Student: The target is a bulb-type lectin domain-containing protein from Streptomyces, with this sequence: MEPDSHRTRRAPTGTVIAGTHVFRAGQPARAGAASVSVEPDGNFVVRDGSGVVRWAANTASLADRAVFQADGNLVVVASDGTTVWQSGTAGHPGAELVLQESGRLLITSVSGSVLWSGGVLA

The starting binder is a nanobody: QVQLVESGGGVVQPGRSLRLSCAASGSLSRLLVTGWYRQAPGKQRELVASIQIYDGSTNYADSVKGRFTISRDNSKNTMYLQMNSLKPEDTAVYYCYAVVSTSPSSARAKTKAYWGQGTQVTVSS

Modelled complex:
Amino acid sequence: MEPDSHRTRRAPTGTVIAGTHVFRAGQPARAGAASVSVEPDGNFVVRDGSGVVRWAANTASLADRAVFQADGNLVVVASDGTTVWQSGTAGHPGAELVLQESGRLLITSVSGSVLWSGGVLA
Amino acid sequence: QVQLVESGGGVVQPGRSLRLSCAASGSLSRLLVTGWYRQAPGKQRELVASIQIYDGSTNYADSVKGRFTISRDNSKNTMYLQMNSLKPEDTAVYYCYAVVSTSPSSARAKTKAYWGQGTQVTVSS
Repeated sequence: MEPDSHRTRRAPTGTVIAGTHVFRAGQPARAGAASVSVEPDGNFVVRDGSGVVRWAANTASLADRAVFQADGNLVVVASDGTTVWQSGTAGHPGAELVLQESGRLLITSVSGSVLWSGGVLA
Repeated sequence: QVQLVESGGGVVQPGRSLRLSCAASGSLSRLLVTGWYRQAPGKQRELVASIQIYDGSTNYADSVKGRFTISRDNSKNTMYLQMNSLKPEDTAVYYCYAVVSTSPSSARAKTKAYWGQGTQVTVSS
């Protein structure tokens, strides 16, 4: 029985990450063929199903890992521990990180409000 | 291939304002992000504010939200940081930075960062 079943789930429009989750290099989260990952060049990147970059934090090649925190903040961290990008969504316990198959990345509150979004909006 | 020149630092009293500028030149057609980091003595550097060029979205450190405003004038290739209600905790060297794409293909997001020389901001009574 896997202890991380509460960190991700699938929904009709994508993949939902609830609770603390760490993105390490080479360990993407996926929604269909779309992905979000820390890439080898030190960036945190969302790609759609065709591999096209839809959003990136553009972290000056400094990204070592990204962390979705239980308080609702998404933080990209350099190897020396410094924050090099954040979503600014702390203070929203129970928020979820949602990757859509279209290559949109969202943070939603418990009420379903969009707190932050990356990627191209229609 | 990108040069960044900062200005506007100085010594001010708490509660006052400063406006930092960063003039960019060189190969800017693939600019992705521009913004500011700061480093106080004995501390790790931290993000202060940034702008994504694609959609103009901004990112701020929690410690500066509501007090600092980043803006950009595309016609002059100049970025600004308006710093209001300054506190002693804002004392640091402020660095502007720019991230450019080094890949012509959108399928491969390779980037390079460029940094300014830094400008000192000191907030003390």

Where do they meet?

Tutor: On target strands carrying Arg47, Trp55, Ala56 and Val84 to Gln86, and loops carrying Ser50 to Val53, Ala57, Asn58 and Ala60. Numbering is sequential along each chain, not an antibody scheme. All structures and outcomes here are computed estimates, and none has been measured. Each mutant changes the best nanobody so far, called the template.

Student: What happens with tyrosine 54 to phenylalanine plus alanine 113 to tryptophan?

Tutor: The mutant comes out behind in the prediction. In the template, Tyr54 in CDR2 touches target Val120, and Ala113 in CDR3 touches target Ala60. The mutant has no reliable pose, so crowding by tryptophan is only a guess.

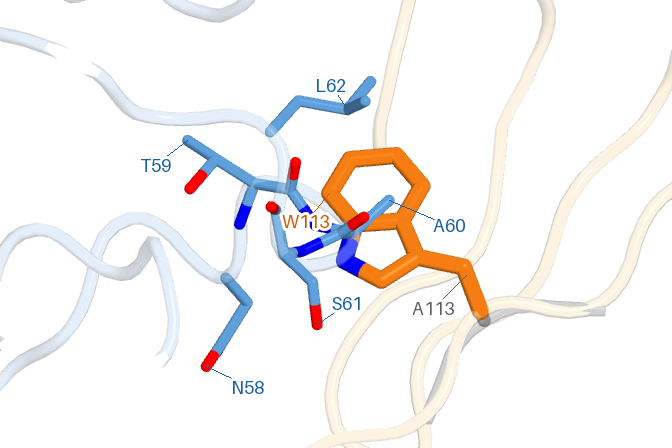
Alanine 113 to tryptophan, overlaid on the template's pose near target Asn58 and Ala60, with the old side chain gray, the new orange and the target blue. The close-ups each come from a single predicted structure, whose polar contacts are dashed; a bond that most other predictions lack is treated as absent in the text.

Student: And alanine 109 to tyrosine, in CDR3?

---

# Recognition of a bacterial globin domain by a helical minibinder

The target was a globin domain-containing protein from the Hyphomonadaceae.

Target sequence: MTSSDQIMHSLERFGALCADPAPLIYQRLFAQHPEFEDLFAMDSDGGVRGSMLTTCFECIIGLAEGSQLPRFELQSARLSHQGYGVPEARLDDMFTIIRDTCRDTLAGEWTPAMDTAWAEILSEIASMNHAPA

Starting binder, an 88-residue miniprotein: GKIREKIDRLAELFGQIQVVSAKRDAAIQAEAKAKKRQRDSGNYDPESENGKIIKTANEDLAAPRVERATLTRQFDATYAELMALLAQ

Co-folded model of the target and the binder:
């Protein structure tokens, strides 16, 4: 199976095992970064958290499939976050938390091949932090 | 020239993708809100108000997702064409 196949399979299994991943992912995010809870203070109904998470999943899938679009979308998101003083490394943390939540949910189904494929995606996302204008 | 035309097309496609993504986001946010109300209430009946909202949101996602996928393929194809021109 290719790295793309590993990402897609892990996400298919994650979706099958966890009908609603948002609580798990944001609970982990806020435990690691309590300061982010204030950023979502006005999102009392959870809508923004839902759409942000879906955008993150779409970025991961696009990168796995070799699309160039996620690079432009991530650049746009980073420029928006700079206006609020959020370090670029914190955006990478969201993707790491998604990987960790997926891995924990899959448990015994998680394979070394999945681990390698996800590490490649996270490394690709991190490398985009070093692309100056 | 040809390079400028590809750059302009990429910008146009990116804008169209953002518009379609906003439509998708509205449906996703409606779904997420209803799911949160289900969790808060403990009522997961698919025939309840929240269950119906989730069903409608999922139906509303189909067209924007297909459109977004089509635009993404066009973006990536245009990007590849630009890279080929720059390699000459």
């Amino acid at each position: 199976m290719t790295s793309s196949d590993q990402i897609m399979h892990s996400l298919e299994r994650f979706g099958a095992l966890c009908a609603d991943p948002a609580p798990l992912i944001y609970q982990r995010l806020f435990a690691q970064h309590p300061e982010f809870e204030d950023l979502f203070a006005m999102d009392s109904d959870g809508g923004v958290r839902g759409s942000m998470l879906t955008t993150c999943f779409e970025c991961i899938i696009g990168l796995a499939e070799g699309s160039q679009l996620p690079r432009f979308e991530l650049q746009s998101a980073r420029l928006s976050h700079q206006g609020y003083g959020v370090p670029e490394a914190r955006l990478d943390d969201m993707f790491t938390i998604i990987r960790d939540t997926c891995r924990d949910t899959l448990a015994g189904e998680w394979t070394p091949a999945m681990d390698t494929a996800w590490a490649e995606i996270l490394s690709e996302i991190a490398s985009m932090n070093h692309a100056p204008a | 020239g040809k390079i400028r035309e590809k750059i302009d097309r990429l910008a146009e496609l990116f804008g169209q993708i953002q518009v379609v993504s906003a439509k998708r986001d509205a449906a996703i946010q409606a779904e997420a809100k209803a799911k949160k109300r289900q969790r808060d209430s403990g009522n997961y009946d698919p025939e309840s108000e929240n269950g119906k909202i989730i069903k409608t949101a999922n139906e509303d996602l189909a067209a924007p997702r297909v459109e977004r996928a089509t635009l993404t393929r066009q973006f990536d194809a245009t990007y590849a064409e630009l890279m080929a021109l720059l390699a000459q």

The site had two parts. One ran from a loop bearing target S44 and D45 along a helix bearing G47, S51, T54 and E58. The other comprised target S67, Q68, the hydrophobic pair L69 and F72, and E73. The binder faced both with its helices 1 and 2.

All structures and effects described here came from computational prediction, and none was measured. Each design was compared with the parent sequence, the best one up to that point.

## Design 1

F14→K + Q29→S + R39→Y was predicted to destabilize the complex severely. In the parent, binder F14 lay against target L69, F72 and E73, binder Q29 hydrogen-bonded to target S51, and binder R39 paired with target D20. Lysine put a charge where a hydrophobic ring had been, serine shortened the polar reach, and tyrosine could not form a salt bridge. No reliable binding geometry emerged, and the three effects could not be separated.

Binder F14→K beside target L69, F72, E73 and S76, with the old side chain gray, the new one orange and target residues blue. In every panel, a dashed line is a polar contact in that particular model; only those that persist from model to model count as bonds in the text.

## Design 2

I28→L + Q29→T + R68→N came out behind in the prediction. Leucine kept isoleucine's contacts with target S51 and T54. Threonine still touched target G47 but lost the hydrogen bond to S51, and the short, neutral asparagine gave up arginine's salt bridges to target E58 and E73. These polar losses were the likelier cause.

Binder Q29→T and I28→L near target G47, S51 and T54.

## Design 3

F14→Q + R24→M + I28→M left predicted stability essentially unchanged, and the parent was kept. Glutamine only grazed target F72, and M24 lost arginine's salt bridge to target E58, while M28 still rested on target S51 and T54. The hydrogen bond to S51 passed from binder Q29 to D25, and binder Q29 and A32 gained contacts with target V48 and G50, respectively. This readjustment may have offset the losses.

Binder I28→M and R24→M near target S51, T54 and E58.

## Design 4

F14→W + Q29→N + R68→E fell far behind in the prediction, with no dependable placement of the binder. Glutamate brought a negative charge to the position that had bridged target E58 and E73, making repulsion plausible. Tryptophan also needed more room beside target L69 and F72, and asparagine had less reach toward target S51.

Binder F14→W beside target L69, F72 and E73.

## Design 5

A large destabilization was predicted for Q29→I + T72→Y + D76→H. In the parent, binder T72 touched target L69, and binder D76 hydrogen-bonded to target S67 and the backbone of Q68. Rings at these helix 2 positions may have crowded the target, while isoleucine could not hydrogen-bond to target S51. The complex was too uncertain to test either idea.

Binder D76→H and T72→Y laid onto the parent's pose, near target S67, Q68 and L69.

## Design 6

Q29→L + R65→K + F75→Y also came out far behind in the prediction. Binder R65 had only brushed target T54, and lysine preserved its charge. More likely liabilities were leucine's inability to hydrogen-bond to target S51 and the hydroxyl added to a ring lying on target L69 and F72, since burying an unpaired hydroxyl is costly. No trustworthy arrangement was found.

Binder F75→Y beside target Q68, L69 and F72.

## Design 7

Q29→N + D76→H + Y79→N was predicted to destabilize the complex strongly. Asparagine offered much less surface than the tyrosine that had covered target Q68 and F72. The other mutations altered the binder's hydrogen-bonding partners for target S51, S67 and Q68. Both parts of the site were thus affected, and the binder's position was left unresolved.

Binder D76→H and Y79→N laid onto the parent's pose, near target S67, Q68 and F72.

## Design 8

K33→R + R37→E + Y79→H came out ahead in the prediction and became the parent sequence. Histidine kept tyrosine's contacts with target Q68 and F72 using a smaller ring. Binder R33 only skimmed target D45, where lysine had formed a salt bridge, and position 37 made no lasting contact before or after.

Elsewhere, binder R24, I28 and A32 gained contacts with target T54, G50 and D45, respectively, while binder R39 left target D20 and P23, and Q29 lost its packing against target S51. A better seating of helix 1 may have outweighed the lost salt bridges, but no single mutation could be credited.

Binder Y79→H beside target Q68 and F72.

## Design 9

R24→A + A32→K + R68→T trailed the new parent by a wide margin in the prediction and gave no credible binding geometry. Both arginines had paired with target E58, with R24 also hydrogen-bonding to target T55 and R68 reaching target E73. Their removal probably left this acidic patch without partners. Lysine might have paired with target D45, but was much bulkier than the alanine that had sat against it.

==

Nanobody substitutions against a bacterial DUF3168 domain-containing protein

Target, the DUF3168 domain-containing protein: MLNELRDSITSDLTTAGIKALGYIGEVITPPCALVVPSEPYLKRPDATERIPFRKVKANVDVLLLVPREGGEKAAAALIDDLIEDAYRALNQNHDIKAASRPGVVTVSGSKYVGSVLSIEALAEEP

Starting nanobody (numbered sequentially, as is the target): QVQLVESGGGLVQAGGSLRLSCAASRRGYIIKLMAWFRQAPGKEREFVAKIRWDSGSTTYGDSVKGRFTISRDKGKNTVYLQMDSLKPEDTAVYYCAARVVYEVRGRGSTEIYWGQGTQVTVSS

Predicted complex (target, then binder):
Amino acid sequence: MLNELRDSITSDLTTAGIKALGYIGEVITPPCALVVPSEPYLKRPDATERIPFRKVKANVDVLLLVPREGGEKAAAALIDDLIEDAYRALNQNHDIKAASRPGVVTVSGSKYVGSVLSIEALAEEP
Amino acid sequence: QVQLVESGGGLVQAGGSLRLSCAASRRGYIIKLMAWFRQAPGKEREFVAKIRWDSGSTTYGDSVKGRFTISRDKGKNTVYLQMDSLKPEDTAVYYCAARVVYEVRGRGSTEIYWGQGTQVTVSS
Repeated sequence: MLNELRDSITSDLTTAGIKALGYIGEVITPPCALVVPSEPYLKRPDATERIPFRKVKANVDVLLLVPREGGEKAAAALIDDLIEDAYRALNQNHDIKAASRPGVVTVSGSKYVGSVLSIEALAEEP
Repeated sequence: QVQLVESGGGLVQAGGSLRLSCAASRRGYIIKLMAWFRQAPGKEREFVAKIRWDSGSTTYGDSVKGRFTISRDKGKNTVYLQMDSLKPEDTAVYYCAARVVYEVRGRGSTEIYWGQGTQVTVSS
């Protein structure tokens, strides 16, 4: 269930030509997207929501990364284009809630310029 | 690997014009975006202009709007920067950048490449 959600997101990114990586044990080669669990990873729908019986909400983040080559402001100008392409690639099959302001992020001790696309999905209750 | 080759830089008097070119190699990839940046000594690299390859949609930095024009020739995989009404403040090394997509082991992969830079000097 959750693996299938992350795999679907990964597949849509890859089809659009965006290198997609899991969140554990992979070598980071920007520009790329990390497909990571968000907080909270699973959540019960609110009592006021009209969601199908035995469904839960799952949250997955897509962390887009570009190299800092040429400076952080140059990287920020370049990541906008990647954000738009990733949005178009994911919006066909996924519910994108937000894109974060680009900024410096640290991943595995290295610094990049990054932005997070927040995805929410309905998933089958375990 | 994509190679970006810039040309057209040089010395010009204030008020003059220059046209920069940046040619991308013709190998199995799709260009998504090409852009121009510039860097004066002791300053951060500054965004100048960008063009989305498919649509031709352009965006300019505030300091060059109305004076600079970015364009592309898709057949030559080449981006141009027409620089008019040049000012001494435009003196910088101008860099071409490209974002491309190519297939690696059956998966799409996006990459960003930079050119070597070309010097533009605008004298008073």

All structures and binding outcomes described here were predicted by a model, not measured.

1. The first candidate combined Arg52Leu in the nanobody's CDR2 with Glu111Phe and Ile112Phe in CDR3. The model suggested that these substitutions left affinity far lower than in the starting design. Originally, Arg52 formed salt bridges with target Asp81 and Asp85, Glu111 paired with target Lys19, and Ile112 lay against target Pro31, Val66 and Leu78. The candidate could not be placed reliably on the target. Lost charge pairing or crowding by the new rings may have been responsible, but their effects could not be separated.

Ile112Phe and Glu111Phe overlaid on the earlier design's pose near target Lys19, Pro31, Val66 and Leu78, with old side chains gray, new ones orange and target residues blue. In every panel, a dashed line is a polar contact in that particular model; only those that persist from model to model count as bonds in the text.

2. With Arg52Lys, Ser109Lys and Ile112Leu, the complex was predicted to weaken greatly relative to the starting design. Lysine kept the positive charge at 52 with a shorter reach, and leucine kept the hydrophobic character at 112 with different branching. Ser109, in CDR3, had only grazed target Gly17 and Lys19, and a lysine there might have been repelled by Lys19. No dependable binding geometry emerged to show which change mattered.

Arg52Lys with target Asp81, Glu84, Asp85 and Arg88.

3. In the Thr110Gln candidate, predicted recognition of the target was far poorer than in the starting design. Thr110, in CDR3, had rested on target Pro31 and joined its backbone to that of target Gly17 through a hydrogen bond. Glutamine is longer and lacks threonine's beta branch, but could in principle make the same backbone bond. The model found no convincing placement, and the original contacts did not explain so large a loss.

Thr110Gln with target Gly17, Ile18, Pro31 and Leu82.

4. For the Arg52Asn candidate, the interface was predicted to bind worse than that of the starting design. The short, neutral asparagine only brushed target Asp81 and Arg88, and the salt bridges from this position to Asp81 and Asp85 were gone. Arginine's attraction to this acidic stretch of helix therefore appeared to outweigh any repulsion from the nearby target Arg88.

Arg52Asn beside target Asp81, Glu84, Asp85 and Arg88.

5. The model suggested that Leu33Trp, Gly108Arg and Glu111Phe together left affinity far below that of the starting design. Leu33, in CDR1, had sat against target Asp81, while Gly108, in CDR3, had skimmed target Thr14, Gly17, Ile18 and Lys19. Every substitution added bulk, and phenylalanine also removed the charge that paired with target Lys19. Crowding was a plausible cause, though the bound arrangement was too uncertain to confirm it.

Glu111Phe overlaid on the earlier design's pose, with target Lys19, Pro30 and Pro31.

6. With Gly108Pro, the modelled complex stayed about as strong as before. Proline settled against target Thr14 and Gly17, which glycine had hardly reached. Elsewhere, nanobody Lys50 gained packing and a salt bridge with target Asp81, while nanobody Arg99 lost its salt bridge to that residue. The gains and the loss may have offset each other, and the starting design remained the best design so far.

# [Your task]
The job is to copy each line from the material above that holds the word "phenylalanine".

# [Result of this exercise]
Student: What happens with tyrosine 54 to phenylalanine plus alanine 113 to tryptophan?
5. The model suggested that Leu33Trp, Gly108Arg and Glu111Phe together left affinity far below that of the starting design. Leu33, in CDR1, had sat against target Asp81, while Gly108, in CDR3, had skimmed target Thr14, Gly17, Ile18 and Lys19. Every substitution added bulk, and phenylalanine also removed the charge that paired with target Lys19. Crowding was a plausible cause, though the bound arrangement was too uncertain to confirm it.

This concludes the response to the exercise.